-------- Given records --------

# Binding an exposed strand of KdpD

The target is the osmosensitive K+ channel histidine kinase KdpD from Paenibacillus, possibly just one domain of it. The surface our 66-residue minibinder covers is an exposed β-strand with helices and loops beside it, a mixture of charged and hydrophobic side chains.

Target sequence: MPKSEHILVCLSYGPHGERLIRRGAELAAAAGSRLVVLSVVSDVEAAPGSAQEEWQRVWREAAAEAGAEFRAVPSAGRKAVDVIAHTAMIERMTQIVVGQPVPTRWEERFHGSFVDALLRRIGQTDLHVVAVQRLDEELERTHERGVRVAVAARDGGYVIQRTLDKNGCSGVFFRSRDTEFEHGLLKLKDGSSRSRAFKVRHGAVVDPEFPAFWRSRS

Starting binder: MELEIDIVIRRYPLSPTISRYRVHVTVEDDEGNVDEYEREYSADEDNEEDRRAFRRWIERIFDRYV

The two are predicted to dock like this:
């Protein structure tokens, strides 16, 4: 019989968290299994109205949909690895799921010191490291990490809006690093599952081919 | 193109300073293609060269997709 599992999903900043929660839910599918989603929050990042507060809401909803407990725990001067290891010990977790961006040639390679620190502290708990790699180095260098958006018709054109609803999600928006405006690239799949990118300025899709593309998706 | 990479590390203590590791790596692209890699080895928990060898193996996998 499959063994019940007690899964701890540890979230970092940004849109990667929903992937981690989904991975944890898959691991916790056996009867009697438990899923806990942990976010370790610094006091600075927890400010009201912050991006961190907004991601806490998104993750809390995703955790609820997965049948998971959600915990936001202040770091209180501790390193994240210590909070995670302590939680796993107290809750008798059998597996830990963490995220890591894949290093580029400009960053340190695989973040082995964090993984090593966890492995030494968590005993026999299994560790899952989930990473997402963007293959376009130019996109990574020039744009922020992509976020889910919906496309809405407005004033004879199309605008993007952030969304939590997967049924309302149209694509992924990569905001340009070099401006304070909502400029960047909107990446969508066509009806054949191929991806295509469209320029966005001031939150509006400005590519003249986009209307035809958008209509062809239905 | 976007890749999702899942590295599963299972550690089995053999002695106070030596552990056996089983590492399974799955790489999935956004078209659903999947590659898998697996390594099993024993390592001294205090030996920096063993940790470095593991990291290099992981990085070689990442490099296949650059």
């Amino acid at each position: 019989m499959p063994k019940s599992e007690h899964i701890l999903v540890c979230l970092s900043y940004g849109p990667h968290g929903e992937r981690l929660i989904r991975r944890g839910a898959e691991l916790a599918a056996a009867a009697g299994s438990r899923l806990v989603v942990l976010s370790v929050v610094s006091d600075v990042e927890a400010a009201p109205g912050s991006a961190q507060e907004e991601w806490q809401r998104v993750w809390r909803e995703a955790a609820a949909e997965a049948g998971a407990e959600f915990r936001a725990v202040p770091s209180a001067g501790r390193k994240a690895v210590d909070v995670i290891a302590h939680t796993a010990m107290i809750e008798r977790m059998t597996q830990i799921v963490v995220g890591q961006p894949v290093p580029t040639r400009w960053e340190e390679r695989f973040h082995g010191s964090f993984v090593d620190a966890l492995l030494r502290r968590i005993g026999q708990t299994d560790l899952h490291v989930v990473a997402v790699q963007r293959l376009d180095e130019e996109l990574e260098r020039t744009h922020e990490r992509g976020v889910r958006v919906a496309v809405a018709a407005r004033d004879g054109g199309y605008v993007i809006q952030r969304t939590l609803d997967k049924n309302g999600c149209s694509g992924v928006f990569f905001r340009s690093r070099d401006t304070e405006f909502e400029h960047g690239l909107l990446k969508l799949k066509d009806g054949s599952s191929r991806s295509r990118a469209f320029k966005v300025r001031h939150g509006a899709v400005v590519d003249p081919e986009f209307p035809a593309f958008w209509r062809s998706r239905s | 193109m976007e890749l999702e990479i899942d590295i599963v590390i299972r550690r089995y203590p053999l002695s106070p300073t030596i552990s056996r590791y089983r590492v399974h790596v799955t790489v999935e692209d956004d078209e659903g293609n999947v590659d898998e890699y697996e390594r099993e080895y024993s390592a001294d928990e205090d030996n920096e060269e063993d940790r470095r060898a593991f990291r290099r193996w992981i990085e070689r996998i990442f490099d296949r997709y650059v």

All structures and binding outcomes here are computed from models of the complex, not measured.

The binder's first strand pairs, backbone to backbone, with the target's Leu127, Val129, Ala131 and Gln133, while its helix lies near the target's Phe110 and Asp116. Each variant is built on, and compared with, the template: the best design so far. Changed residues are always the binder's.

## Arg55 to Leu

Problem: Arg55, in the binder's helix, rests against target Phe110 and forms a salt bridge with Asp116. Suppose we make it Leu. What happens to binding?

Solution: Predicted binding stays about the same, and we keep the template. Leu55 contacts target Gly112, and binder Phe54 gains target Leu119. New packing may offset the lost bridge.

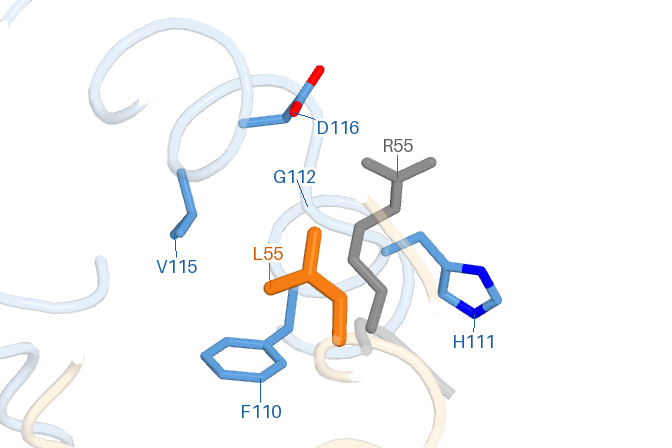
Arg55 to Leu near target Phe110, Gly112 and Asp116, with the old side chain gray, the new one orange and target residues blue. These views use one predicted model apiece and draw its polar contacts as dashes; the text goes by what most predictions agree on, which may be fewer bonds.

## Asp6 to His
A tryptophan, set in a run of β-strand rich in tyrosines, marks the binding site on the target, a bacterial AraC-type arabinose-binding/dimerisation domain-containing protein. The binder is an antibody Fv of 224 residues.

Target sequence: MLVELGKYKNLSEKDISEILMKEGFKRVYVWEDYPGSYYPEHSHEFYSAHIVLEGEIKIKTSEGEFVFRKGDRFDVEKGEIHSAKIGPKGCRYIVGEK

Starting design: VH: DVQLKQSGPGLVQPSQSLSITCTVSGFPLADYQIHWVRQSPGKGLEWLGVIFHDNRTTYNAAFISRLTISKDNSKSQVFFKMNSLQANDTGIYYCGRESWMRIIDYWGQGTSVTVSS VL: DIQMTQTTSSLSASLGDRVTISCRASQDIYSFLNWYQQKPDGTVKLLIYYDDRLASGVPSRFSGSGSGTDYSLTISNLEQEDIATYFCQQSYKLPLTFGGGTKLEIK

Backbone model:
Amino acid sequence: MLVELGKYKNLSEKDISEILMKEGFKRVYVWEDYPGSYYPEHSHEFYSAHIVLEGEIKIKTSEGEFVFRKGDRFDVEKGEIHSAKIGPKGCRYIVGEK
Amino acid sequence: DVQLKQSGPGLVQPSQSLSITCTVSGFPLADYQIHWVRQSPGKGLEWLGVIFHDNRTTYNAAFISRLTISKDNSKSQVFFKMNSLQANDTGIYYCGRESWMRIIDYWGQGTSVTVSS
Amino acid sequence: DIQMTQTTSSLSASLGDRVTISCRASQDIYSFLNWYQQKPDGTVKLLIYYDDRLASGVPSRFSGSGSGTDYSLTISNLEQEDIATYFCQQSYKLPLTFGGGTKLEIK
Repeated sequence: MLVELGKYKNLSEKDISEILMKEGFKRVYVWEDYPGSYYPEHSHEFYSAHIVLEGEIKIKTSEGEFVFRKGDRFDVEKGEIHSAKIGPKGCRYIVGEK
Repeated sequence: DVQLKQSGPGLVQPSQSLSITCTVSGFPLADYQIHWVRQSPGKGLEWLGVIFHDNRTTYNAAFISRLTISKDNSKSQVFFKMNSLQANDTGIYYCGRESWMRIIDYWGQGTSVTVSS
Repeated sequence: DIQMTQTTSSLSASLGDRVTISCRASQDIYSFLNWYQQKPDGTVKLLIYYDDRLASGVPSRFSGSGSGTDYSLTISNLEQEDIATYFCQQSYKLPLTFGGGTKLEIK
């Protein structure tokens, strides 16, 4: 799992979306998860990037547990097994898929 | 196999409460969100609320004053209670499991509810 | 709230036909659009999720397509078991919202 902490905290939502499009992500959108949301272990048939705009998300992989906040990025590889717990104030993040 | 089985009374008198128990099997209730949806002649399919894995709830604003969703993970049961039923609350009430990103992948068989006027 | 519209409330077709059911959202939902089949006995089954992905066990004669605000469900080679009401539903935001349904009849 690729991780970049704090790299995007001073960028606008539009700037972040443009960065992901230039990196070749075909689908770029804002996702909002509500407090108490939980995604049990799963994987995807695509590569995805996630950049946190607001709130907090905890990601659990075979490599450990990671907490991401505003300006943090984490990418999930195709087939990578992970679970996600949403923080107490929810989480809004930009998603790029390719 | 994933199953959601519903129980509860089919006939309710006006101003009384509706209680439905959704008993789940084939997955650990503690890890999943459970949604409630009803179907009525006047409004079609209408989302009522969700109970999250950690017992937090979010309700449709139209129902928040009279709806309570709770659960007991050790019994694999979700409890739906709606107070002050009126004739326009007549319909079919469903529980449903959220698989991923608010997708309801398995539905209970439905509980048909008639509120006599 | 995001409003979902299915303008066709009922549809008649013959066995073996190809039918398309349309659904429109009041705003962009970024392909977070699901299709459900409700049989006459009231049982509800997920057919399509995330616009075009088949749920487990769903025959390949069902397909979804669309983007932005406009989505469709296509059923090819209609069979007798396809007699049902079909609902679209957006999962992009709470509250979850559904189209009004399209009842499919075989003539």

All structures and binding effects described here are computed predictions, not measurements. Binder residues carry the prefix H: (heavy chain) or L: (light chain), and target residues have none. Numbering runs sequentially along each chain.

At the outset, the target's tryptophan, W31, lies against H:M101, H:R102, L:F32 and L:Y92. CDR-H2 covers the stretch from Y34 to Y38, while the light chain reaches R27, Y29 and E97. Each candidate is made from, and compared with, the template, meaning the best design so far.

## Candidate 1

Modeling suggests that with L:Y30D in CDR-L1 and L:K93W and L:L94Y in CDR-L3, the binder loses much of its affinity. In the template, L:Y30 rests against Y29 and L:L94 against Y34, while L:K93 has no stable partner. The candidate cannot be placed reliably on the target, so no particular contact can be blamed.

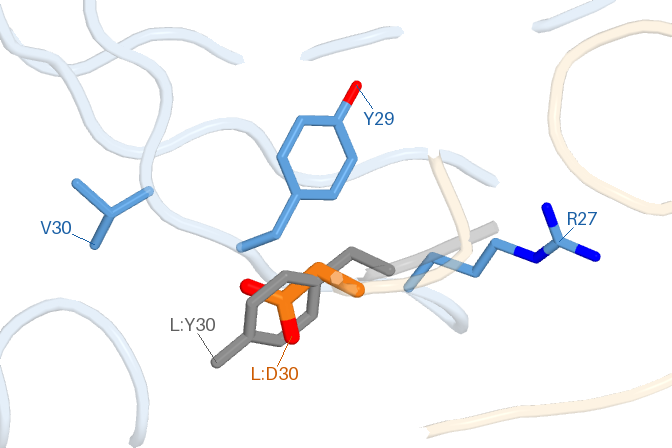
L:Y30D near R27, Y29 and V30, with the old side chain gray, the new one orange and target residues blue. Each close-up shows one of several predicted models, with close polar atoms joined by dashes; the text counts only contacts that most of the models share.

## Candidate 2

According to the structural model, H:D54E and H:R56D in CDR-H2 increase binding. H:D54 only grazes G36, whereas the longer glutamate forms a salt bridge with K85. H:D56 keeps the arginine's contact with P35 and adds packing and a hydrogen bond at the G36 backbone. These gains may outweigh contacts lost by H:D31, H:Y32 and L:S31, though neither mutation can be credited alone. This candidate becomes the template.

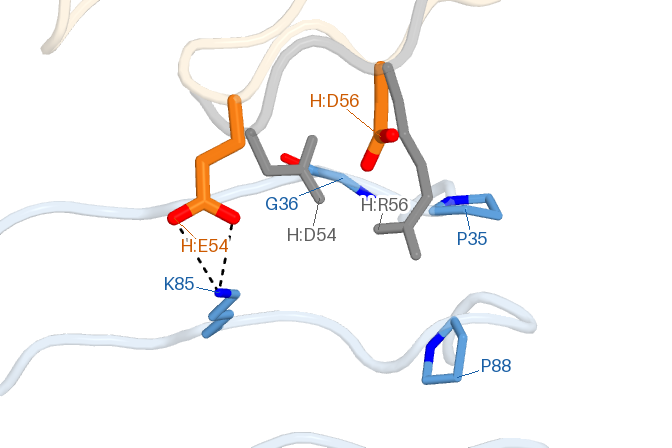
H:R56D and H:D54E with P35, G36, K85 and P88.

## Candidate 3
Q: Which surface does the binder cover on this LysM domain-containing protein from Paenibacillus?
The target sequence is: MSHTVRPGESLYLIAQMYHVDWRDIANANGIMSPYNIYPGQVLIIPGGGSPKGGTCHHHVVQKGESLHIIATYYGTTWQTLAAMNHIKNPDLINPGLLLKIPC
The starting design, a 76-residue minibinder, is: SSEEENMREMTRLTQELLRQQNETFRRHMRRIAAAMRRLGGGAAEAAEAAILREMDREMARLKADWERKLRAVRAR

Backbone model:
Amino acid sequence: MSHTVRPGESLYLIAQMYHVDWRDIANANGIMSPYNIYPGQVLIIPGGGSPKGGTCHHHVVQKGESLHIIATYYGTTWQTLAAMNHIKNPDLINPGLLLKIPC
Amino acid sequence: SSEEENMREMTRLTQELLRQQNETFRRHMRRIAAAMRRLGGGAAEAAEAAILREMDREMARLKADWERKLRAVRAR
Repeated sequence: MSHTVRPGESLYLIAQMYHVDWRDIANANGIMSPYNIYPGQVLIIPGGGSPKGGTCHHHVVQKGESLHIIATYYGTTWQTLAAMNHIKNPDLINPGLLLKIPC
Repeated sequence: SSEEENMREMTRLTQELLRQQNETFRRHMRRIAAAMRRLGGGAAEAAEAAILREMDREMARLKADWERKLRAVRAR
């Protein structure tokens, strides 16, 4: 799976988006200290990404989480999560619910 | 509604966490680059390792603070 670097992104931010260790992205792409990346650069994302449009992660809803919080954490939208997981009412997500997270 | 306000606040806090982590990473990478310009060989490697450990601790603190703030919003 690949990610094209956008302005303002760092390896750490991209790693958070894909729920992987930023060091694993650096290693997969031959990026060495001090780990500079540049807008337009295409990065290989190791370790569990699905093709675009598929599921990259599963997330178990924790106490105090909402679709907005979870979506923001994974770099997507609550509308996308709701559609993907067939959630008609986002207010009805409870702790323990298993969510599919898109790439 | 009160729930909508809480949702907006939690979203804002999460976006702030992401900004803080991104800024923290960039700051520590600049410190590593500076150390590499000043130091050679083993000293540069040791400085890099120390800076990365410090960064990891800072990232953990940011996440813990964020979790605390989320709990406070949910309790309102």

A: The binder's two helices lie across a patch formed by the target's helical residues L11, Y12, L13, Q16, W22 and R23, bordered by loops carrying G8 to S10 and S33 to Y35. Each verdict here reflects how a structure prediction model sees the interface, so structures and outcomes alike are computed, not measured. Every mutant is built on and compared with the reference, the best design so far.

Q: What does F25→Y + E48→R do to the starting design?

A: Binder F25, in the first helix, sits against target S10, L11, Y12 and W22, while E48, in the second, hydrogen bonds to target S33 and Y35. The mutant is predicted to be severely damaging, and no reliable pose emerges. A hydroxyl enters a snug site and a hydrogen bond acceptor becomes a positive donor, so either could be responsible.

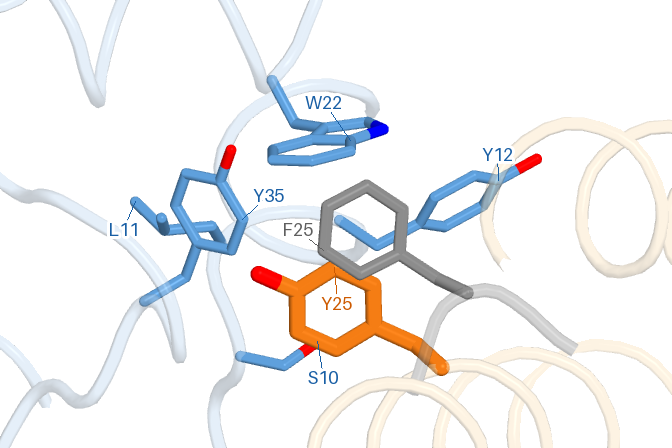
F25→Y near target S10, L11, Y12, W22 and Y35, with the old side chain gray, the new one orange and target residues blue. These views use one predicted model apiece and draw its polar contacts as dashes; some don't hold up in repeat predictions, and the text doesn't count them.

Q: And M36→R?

--------

Assignment.
On how many lines above does "SSEEENMREMTRLTQELLRQQNETFRRHMRRIAAAMRRLGGGAAEAAEAAILREMDREMARLKADWERKLRAVRAR" occur? Say the number only.

Response for this exercise.
3